What you are asked to do:
Each line from the first line of the entries through the line holding "R51Q, with the" is to be restated word for word; nothing else, and no picture, belongs in the answer.

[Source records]
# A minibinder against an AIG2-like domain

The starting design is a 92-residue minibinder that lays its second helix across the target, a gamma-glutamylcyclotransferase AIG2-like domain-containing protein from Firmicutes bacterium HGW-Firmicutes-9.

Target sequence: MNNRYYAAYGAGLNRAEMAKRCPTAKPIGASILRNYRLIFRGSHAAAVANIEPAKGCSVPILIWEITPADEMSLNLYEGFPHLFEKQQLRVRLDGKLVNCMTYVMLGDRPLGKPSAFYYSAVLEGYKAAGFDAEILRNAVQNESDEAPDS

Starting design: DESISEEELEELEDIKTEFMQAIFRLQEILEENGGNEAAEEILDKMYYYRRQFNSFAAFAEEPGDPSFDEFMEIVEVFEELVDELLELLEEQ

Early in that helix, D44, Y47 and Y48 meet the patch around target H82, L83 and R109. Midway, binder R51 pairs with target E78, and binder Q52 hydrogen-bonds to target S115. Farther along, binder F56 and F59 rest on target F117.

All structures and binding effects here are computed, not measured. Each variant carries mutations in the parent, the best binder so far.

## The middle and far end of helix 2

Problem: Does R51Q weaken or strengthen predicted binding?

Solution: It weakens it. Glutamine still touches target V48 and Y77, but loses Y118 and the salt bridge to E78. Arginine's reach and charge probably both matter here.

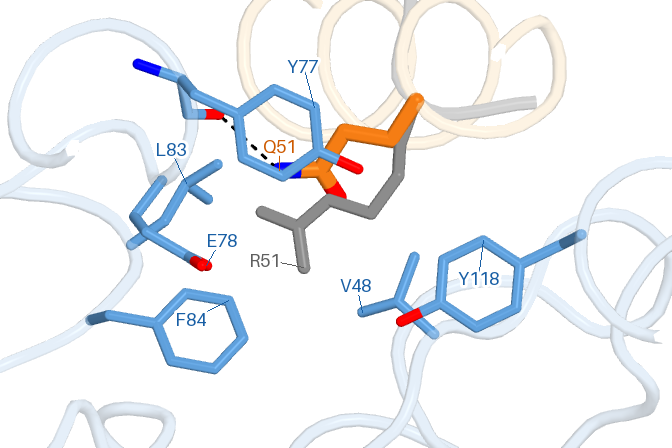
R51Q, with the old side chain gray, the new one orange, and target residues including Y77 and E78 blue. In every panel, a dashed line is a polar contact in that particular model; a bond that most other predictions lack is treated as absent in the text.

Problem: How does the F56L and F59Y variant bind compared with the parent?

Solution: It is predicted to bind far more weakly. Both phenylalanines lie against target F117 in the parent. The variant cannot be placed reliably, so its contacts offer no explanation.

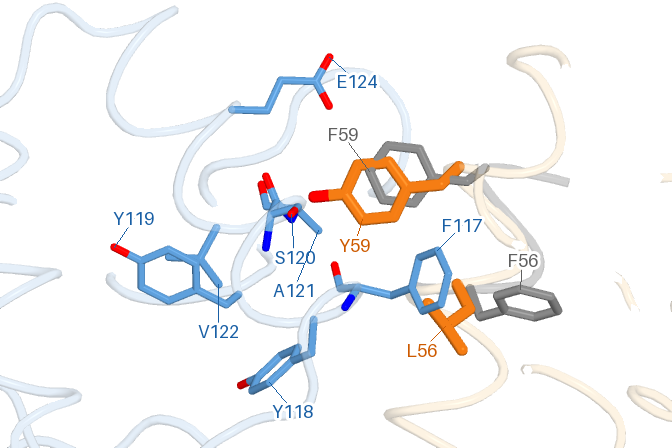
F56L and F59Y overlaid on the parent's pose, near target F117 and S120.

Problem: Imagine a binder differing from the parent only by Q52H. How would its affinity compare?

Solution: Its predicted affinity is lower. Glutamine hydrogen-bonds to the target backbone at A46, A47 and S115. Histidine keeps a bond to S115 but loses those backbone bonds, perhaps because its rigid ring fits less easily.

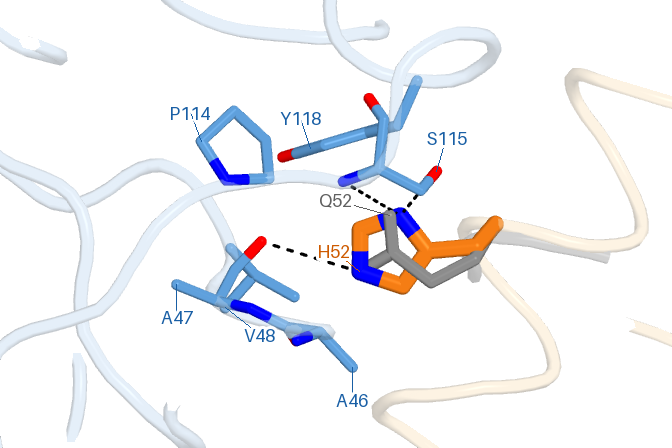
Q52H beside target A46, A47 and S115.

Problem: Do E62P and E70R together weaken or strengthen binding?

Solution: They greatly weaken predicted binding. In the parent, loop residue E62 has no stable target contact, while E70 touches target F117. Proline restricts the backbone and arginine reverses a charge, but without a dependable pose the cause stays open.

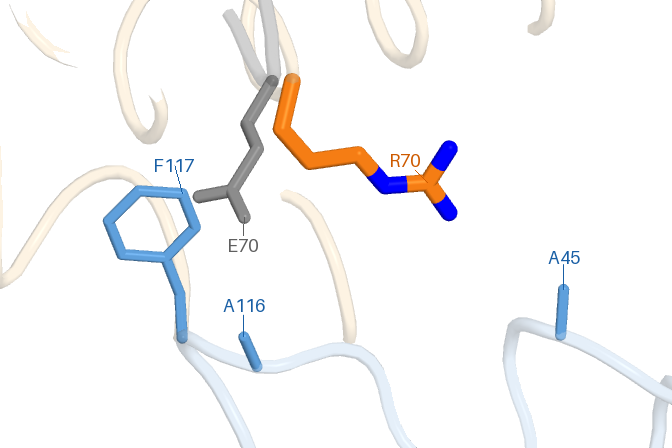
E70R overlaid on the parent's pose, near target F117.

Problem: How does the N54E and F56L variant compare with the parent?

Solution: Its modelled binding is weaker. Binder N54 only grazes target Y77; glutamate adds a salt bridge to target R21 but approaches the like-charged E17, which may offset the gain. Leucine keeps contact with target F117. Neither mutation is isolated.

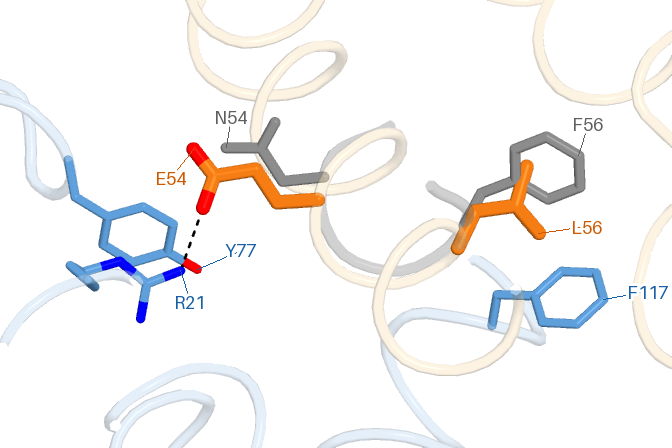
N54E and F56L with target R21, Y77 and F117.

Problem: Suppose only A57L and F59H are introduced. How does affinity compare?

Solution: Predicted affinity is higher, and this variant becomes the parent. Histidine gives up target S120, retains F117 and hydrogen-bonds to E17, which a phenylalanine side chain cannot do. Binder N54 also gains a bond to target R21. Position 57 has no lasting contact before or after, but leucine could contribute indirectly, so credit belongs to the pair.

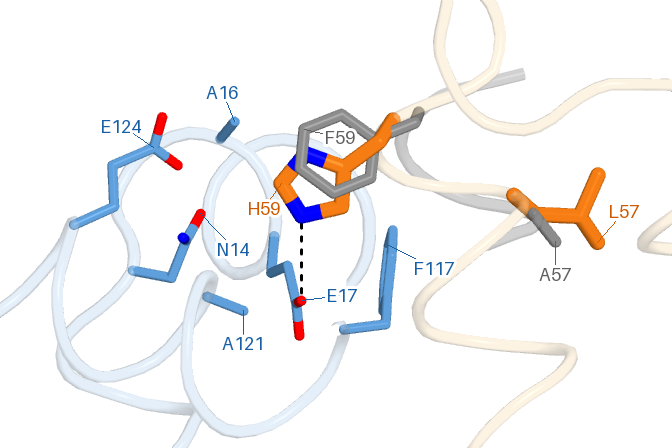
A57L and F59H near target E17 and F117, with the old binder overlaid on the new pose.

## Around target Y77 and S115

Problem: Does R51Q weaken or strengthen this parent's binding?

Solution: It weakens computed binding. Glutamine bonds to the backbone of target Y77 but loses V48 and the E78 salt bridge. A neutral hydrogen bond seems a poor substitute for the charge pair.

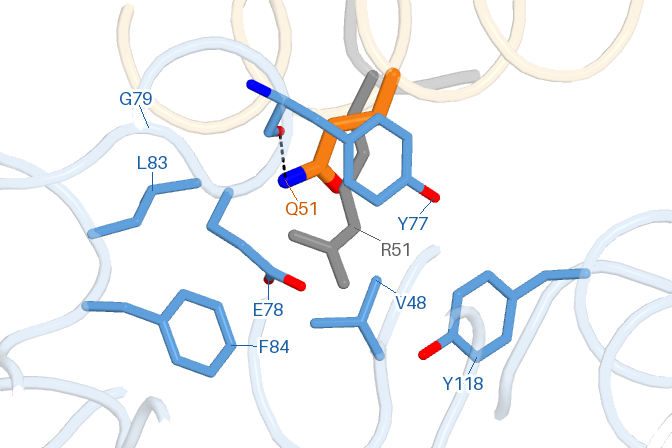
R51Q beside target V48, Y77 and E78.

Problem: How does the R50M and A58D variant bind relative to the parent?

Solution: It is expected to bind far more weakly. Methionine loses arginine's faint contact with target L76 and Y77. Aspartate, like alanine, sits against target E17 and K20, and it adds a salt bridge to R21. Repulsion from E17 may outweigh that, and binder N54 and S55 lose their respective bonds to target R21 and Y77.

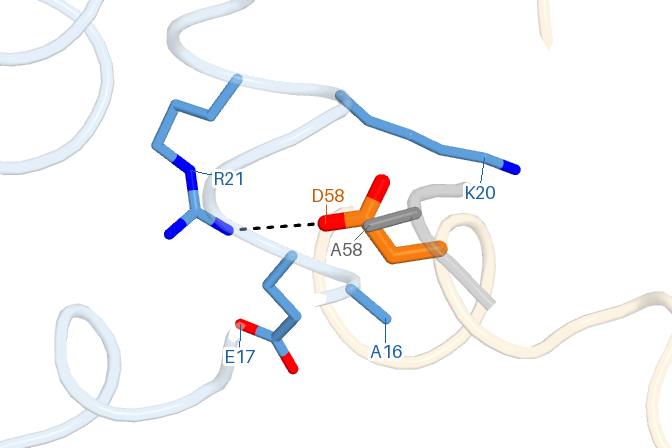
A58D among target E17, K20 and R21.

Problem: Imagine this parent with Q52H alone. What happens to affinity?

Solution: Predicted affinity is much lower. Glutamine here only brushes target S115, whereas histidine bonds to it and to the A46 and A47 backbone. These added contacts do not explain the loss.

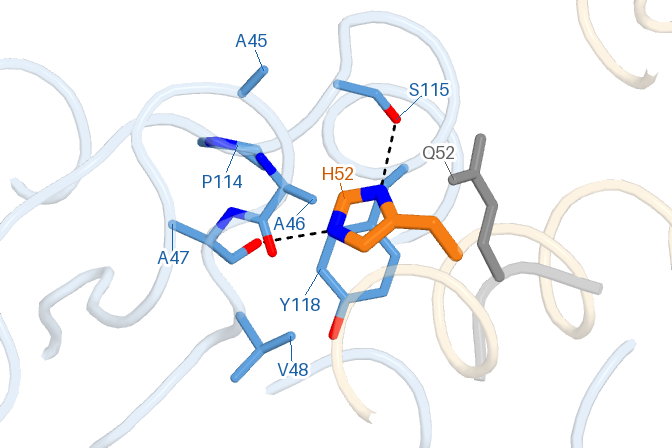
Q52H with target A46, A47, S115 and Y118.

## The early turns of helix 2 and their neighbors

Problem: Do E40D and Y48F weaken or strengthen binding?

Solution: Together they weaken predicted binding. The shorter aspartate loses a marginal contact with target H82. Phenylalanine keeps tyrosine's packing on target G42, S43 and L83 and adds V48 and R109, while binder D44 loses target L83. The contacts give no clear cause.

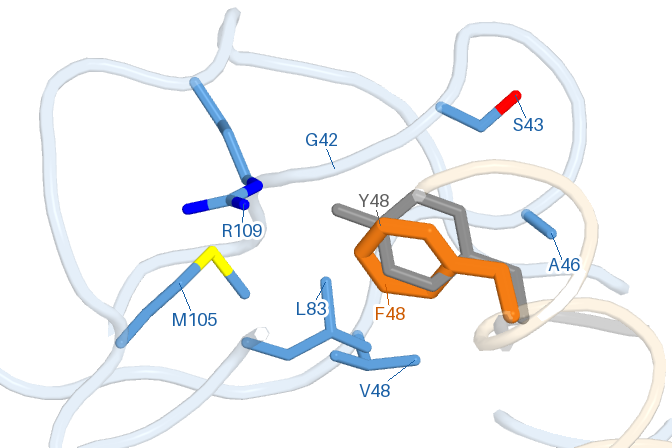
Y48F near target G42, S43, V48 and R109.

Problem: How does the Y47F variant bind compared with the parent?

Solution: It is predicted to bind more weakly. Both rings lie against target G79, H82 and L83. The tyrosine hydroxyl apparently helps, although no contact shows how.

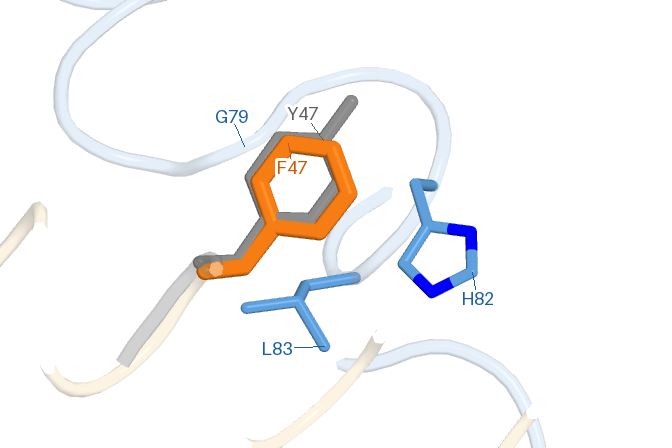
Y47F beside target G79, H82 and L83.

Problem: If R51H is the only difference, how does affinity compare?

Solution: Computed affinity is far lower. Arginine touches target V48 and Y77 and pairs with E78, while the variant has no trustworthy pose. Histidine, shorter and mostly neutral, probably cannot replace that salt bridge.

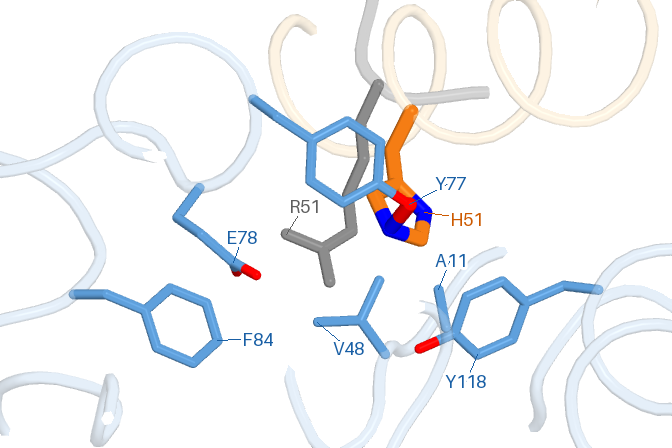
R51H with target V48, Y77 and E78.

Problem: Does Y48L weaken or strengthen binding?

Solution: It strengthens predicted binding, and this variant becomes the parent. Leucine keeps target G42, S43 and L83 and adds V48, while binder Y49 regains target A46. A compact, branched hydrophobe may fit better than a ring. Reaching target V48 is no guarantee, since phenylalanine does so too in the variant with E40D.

Exercise output:
# A minibinder against an AIG2-like domain

The starting design is a 92-residue minibinder that lays its second helix across the target, a gamma-glutamylcyclotransferase AIG2-like domain-containing protein from Firmicutes bacterium HGW-Firmicutes-9.

Target sequence: MNNRYYAAYGAGLNRAEMAKRCPTAKPIGASILRNYRLIFRGSHAAAVANIEPAKGCSVPILIWEITPADEMSLNLYEGFPHLFEKQQLRVRLDGKLVNCMTYVMLGDRPLGKPSAFYYSAVLEGYKAAGFDAEILRNAVQNESDEAPDS

Starting design: DESISEEELEELEDIKTEFMQAIFRLQEILEENGGNEAAEEILDKMYYYRRQFNSFAAFAEEPGDPSFDEFMEIVEVFEELVDELLELLEEQ

Early in that helix, D44, Y47 and Y48 meet the patch around target H82, L83 and R109. Midway, binder R51 pairs with target E78, and binder Q52 hydrogen-bonds to target S115. Farther along, binder F56 and F59 rest on target F117.

All structures and binding effects here are computed, not measured. Each variant carries mutations in the parent, the best binder so far.

## The middle and far end of helix 2

Problem: Does R51Q weaken or strengthen predicted binding?

Solution: It weakens it. Glutamine still touches target V48 and Y77, but loses Y118 and the salt bridge to E78. Arginine's reach and charge probably both matter here.

R51Q, with the old side chain gray, the new one orange, and target residues including Y77 and E78 blue. In every panel, a dashed line is a polar contact in that particular model; a bond that most other predictions lack is treated as absent in the text.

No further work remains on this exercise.